Dominic Kennedy is a Sound Designer and Music Producer for performance and live events. He has a keen interest in developing new work and implementing sound and music at an early stage in a creative process. Dominic is a graduate from Royal Central School of Speech and Drama where he developed specialist skills in collaborative and devised theatre making, music composition and installation practices. His work often fuses found sound, field recordings, music composition and synthesis. Recent design credits include: With a Little bit of Luck (Paines Plough), Gap in the Light (Engineer), Broken Biscuits (Paines Plough), Growth (Paines Plough), Love, Lies and Taxidermy (Paines Plough), Dancing Bear, Dancing Bear (Gameshow), ONO (Jamie Wood), The Devil Speaks True (Goat & Monkey) and Run (Engineer).
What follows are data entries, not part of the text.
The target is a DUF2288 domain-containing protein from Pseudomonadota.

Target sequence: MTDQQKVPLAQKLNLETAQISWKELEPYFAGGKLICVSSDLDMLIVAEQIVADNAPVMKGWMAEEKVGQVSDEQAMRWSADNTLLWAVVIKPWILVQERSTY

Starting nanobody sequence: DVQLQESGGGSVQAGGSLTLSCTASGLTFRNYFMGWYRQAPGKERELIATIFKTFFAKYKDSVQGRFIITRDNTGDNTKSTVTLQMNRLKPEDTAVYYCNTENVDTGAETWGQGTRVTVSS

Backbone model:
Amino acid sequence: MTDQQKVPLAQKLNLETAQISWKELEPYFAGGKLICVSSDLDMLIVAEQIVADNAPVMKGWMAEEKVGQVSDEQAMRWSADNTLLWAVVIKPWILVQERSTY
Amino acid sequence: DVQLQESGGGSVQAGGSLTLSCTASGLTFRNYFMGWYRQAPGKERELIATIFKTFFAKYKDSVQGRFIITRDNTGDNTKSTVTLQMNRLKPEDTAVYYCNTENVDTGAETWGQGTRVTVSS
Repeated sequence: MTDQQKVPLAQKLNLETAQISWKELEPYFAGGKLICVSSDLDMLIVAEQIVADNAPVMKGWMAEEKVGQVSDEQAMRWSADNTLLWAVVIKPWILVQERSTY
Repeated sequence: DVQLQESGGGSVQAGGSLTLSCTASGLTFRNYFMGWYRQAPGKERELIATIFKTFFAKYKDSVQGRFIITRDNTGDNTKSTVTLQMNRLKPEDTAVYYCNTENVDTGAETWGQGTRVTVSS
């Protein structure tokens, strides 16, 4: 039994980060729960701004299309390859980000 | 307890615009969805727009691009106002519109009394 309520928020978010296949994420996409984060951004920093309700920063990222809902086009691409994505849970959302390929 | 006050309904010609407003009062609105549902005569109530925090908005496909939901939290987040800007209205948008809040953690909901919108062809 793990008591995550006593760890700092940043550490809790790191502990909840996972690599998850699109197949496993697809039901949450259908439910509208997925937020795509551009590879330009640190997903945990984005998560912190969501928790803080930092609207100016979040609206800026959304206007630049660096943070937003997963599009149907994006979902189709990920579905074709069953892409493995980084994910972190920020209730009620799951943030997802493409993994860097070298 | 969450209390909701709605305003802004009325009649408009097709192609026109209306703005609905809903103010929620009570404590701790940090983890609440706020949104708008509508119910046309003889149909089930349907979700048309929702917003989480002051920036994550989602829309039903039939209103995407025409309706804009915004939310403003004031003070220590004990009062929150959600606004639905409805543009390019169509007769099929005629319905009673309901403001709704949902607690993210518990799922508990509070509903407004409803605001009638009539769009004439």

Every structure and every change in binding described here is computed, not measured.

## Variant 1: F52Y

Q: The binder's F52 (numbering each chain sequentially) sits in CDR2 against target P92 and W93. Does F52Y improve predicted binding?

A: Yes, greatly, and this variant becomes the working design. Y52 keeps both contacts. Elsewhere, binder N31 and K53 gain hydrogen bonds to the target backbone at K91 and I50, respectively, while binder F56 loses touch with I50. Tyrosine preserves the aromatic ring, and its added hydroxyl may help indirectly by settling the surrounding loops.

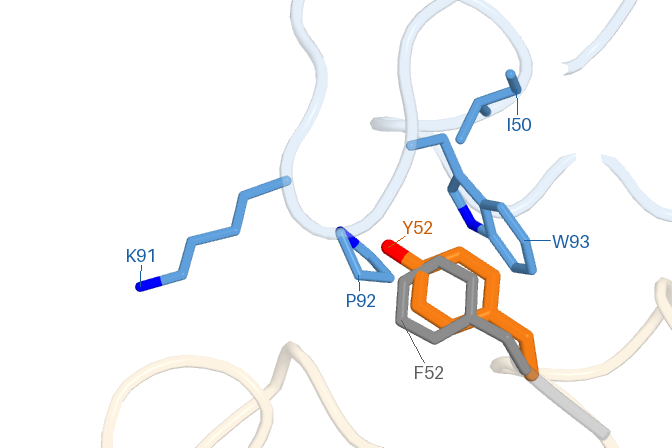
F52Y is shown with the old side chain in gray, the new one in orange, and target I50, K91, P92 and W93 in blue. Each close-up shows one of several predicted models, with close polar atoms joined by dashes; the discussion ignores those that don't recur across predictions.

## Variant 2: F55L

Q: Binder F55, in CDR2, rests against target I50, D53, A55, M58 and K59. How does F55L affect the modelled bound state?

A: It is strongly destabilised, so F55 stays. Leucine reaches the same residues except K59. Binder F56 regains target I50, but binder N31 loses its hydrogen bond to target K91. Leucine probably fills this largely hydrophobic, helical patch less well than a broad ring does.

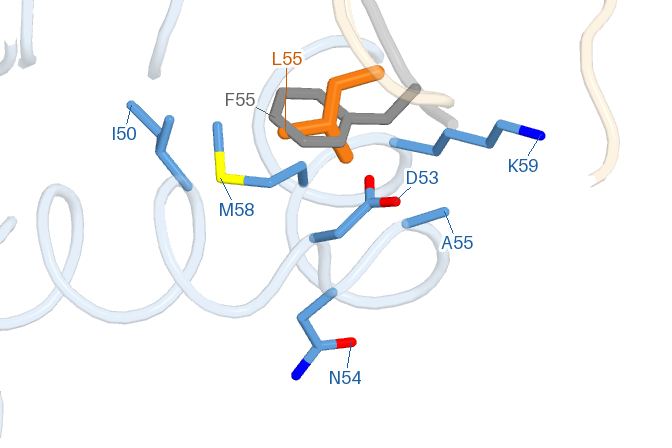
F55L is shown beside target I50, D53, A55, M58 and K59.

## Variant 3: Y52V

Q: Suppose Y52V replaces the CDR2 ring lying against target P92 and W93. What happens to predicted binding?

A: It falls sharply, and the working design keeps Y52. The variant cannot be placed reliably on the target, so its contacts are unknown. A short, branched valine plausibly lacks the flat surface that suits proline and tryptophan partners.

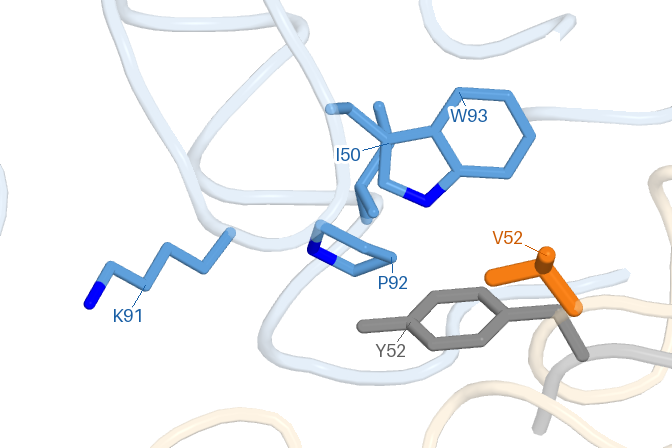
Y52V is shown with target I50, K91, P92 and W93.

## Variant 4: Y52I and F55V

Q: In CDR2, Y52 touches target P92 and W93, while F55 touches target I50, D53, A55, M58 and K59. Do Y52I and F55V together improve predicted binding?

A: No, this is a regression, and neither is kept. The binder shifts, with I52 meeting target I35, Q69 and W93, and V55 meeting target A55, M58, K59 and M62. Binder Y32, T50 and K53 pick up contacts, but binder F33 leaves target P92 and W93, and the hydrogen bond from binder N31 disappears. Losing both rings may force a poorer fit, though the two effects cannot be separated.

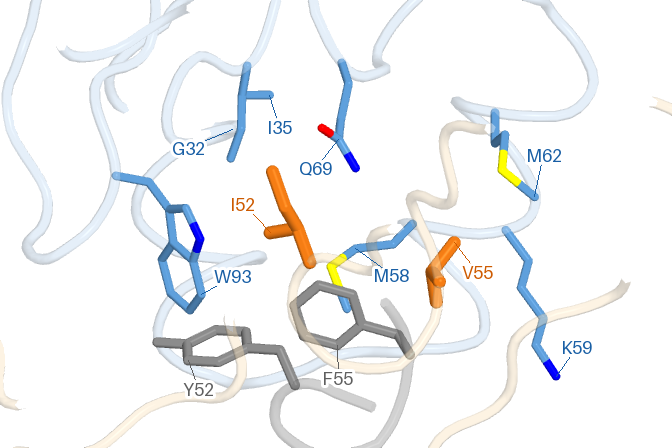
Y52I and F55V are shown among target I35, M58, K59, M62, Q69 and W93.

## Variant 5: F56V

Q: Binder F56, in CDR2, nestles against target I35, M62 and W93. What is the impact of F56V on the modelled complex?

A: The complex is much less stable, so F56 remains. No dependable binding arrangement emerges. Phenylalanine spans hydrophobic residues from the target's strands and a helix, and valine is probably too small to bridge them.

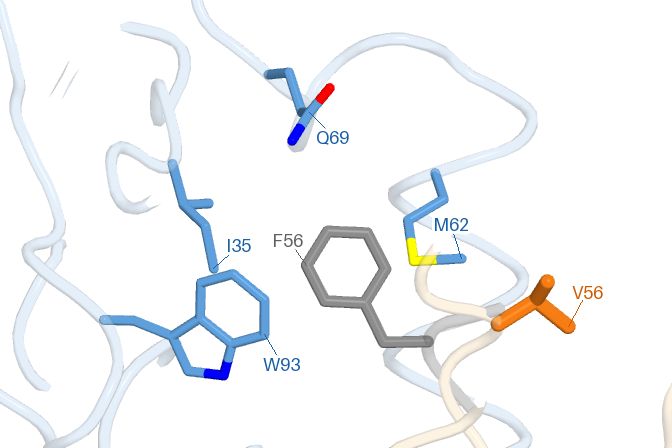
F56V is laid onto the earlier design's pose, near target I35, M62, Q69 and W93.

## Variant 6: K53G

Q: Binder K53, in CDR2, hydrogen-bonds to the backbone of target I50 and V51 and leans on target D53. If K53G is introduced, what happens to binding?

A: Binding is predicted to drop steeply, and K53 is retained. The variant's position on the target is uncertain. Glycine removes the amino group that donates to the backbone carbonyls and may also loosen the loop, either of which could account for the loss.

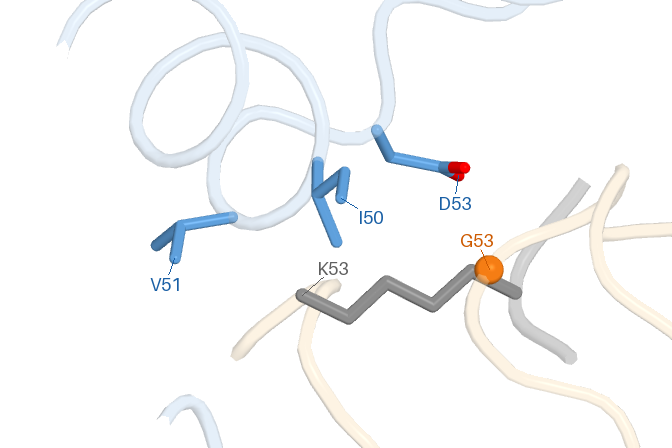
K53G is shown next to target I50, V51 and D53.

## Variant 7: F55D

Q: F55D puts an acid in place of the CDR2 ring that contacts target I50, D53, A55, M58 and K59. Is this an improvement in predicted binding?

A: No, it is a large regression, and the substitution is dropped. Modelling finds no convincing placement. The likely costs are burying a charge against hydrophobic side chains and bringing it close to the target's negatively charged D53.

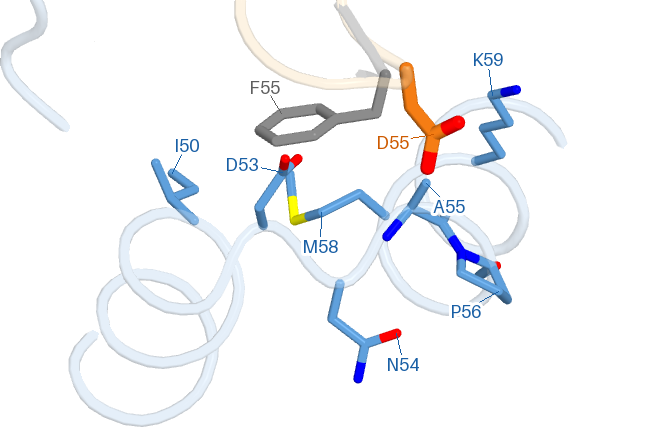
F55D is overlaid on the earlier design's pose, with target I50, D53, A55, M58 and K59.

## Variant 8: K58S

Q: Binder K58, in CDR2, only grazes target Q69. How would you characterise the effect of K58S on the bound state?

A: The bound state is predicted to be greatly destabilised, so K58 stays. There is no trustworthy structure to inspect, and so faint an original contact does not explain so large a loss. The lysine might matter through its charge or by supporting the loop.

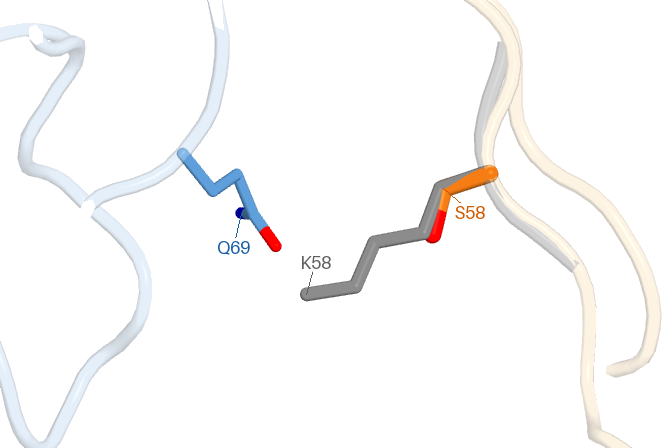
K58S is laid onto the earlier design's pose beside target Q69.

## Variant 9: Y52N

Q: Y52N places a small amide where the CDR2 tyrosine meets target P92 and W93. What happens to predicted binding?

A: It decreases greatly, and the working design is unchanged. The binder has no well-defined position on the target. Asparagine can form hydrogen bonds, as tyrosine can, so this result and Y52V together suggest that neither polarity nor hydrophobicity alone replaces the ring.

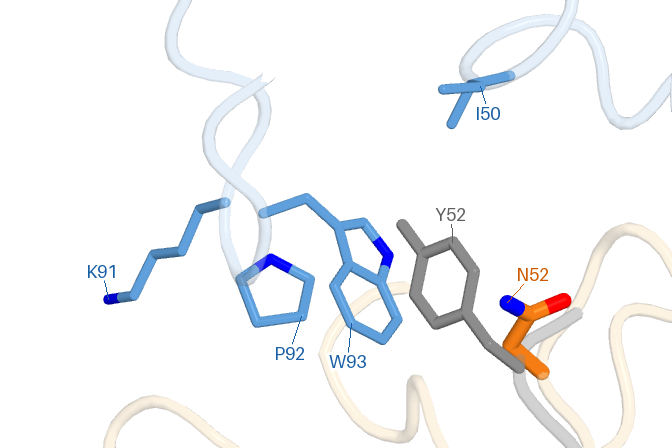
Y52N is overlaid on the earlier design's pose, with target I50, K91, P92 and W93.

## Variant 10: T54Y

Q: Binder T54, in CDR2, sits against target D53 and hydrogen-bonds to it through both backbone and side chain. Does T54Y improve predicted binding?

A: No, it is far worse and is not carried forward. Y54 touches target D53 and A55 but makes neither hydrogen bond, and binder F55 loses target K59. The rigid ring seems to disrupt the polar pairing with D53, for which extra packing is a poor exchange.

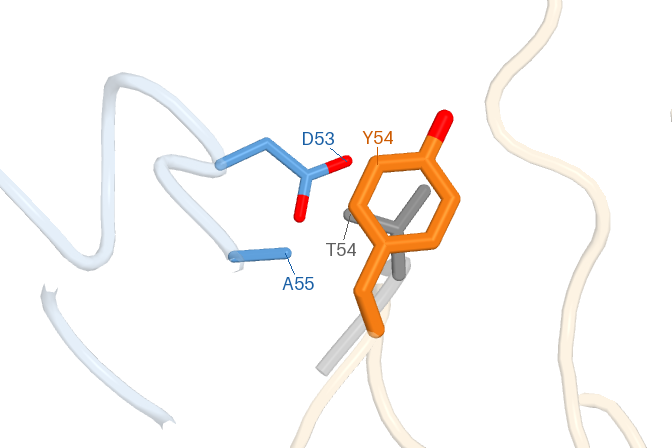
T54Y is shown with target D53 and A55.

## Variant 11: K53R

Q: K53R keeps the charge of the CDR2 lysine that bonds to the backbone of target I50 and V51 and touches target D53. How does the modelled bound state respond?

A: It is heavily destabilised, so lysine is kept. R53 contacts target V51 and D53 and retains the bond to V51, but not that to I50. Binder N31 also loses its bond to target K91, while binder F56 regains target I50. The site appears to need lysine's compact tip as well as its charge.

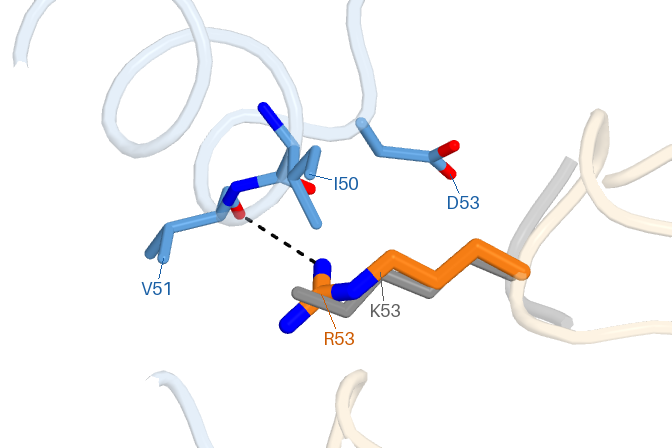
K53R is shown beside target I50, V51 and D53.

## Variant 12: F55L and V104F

Lucy Sierra’s recent design credits include: Ode to Leeds (West Yorkshire Playhouse), Macbeth (Dorfman, National Theatre & Schools Tour), Young Vic 5 (Young Vic) Cathy (Cardboard Citizens Tour), The Grand Journey, (Bombay Sapphire Immersive Experience), A Kid, This Tuesday (Arcola), The Tempest (Royal & Derngate), Giving, (Hampstead Theatre Downstairs); Another World, Losing Our Children to Islamic State (Shed, National Theatre); Calculating Kindness (Camden People’s Theatre); Snow White & Rose Red (Rash Dash & Cambridge Arts Theatre); Abyss (Arcola); Benefit, We Are All Misfits (Cardboard Citizens Tour); We Have Fallen (Underbelly); If You Don’t Let Us Dream, We Won’t Let You Sleep (Royal Court); Sign of The Times (Theatre Royal Bury); The Bear (Improbable Tour); Sweeney Todd, David Copperfield, White Nights (Octagon Bolton); Symmetry (Southwark Playhouse); Songs Inside (Gate); Fewer Emergencies (Oxford Playhouse).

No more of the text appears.